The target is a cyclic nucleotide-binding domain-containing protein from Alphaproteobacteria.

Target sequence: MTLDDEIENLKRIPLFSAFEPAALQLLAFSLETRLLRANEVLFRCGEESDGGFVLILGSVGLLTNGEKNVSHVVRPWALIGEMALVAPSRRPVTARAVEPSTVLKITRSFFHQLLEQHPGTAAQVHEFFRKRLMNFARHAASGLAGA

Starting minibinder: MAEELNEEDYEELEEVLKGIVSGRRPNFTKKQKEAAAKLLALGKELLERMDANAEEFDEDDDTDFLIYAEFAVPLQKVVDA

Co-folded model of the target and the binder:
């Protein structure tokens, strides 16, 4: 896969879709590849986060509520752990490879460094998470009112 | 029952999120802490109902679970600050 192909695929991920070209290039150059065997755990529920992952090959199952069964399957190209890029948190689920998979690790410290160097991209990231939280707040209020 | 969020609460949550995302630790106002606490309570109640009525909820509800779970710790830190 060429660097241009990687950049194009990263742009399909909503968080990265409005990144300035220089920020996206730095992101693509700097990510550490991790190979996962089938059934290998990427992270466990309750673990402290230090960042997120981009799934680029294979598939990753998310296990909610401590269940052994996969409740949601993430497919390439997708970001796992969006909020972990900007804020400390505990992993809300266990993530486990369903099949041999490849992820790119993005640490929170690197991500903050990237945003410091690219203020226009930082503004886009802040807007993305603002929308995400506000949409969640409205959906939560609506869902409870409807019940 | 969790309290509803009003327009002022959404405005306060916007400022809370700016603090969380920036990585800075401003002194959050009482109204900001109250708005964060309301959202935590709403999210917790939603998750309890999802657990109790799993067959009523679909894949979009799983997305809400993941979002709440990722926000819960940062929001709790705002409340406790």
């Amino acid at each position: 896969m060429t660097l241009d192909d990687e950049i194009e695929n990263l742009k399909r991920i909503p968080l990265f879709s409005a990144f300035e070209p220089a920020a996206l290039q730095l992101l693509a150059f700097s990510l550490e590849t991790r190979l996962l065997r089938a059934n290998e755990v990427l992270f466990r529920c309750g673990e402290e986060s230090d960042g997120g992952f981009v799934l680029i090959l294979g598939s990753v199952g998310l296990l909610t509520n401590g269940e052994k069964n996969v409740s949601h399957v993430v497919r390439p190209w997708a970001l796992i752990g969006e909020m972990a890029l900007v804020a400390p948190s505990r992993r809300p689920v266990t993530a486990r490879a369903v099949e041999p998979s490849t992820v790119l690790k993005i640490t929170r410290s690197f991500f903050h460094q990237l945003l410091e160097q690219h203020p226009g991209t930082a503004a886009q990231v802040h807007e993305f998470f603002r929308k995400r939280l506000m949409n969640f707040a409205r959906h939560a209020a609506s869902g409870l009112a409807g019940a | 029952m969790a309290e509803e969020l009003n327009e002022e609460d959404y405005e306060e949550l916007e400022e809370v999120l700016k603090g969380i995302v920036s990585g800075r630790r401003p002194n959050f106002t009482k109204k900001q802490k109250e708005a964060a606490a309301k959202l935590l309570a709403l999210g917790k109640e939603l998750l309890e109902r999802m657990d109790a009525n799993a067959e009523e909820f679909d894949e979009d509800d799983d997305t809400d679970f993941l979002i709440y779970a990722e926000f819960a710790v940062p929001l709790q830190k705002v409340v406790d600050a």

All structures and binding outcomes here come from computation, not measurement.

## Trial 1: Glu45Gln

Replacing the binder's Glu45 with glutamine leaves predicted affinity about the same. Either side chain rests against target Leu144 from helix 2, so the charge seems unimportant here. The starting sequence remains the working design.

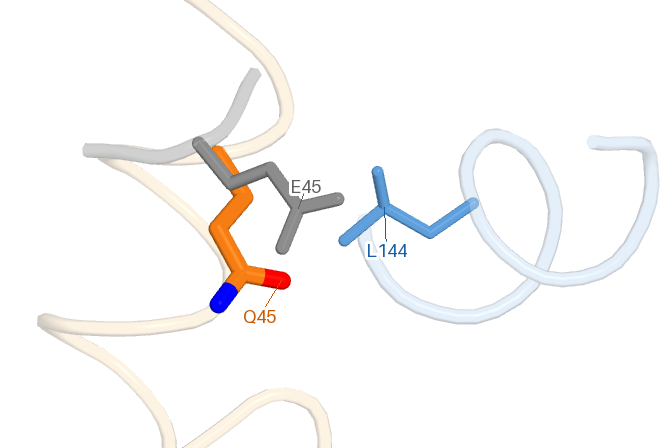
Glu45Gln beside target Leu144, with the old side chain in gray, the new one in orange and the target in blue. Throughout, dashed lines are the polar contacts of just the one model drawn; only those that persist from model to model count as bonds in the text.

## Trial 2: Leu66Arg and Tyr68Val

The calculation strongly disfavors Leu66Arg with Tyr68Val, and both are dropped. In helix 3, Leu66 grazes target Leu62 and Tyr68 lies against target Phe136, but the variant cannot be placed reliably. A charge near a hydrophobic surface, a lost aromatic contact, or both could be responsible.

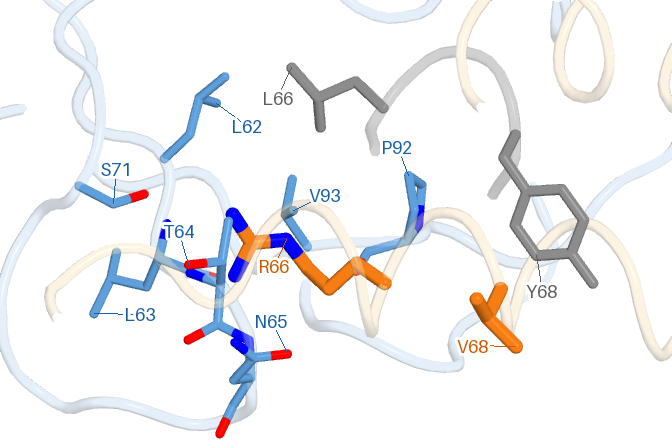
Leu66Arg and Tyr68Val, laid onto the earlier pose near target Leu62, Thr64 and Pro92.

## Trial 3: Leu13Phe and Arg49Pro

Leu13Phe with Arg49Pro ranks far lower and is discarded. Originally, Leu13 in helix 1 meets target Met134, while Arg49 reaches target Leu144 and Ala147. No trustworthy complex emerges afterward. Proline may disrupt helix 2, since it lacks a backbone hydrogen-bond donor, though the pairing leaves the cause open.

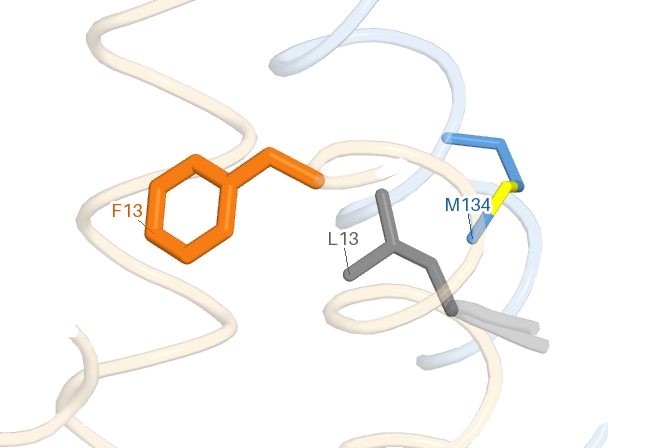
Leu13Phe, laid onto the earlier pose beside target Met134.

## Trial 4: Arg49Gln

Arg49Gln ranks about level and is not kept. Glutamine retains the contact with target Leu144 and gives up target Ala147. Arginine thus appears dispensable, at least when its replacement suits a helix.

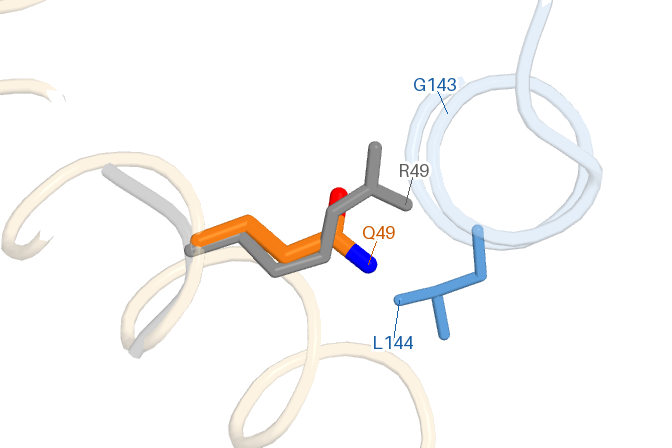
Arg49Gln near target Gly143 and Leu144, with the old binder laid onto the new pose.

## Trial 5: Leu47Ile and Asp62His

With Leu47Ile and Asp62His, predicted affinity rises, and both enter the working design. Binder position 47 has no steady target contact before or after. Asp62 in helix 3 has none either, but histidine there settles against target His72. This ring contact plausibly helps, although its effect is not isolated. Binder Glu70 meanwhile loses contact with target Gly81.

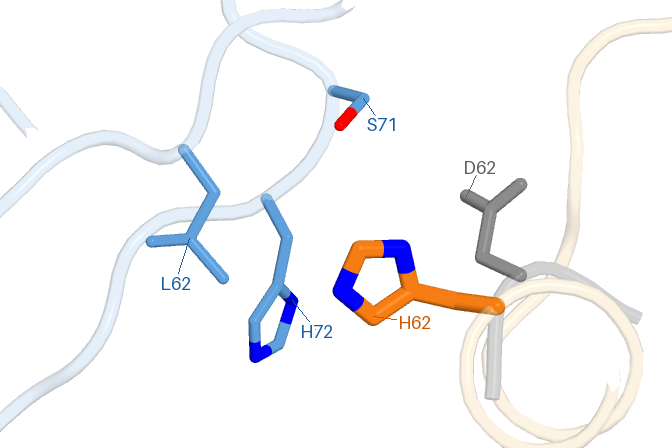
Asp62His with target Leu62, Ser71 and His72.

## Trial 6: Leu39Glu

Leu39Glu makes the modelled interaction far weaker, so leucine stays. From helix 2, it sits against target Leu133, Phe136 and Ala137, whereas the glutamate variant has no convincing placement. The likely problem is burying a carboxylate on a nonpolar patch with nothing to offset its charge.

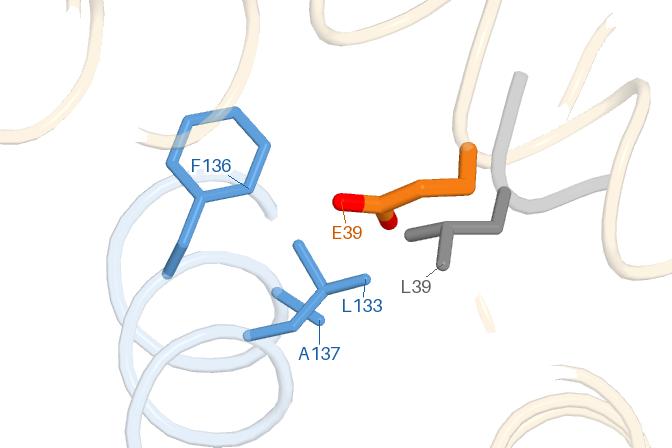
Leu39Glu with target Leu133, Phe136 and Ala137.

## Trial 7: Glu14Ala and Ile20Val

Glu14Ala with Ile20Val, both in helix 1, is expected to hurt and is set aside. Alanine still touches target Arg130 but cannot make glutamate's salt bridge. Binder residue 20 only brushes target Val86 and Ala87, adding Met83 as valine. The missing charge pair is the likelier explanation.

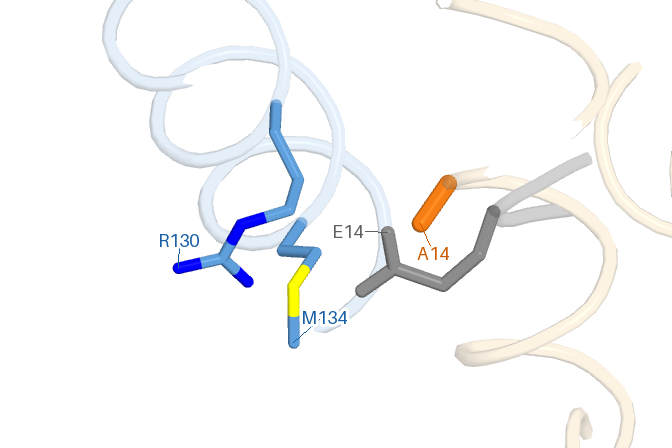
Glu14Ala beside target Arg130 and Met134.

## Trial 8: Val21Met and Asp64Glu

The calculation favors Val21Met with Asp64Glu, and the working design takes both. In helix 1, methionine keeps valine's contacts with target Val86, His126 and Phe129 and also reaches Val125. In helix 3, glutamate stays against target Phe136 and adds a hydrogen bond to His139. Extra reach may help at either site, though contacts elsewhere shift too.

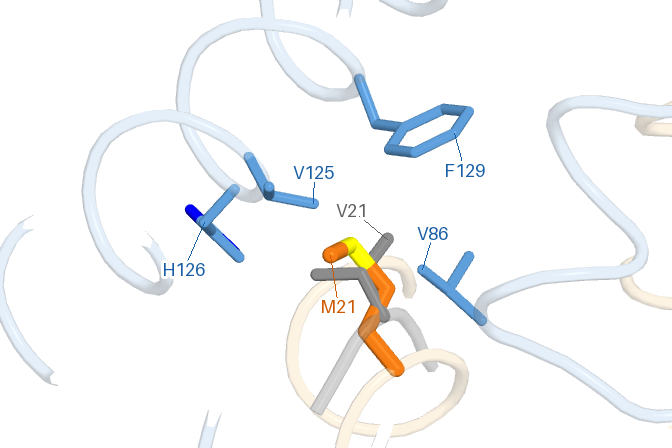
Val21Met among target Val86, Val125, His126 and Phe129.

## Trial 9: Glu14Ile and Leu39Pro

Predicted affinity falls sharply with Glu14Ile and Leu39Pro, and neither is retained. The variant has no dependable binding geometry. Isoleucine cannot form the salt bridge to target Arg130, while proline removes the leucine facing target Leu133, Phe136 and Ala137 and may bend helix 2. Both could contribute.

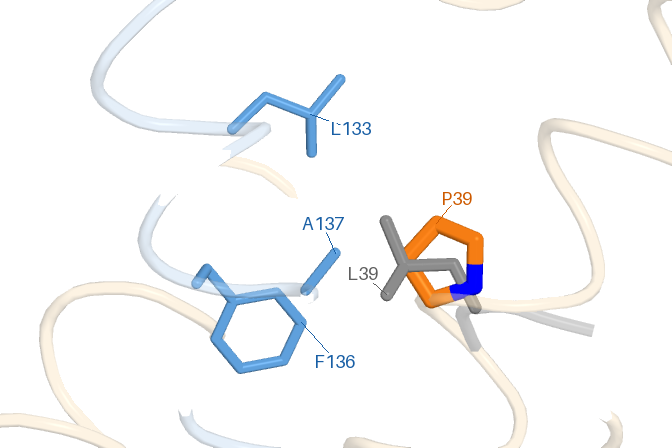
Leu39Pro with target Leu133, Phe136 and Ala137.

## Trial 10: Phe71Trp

================

Considering only lines that hold the word "chain", work out how many appear in the listing above and give that number only.

2